[Items from a dataset]

##########

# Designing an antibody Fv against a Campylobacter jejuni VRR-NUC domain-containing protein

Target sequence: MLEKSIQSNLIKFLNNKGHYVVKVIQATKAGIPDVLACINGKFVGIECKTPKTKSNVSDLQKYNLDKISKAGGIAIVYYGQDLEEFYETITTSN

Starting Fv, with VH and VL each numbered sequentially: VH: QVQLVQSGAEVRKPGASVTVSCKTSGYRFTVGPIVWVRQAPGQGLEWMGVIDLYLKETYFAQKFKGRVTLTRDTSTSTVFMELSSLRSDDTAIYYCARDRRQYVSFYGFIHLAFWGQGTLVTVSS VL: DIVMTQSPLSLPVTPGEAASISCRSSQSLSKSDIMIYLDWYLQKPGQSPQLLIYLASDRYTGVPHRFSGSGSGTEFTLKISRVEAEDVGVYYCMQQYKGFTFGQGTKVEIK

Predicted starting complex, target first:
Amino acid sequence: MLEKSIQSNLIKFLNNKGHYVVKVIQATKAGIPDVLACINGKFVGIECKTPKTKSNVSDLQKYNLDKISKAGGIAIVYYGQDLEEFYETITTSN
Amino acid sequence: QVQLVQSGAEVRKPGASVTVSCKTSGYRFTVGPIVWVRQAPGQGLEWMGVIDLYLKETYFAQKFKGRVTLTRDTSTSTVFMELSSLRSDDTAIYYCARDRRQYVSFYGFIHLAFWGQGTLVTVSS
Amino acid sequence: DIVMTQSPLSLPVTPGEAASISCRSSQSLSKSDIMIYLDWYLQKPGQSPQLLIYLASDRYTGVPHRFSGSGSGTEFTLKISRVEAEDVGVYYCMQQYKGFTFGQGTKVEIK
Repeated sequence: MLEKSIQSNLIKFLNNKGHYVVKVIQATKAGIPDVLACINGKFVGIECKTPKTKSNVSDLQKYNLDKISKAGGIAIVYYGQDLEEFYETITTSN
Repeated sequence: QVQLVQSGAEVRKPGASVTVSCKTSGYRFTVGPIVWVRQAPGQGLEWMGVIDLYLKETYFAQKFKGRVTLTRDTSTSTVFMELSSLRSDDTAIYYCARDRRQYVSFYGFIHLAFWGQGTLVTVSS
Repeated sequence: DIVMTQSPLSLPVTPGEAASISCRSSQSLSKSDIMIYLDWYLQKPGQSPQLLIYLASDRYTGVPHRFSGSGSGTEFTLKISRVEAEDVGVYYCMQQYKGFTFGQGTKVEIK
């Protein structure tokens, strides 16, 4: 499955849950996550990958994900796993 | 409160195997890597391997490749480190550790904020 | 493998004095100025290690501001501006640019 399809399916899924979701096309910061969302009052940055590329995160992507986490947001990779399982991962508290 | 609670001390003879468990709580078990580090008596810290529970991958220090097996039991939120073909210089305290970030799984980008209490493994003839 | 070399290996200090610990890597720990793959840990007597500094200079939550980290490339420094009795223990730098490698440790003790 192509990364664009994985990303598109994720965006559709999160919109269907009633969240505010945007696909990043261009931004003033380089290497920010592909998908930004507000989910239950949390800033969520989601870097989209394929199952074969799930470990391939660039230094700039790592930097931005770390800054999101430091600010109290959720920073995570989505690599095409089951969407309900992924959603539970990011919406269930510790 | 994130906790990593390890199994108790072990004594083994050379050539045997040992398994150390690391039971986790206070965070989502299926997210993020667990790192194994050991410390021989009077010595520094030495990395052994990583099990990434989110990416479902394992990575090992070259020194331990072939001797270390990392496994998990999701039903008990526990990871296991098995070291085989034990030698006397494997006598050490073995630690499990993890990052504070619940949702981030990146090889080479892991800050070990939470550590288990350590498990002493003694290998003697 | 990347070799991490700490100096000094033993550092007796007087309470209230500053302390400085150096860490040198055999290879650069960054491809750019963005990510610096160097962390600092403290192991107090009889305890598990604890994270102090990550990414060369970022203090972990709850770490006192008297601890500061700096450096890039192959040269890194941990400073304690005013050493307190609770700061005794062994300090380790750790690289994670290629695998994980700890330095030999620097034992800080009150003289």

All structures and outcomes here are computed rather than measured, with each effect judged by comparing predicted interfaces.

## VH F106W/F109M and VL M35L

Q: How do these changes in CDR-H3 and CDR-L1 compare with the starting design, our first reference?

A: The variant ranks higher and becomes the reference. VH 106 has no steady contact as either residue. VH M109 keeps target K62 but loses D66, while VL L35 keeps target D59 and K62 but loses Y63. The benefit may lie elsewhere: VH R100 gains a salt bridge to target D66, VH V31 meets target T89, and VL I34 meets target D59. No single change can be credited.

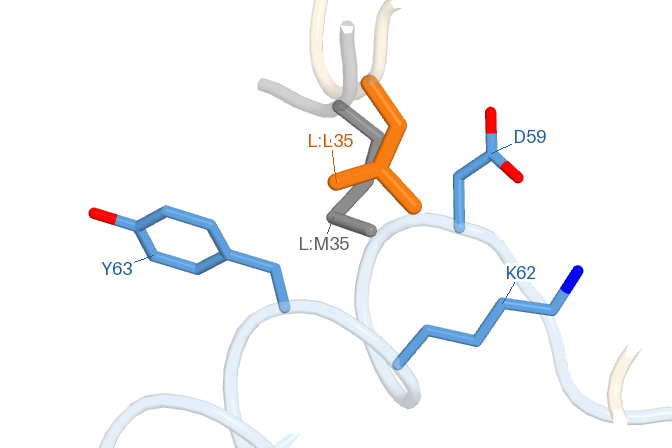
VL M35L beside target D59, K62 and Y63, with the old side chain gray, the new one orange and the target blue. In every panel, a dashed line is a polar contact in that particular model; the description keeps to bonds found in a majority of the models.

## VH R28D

##########

All lines holding the word "first" must be copied from the data.

Predicted starting complex, target first:
Q: How do these changes in CDR-H3 and CDR-L1 compare with the starting design, our first reference?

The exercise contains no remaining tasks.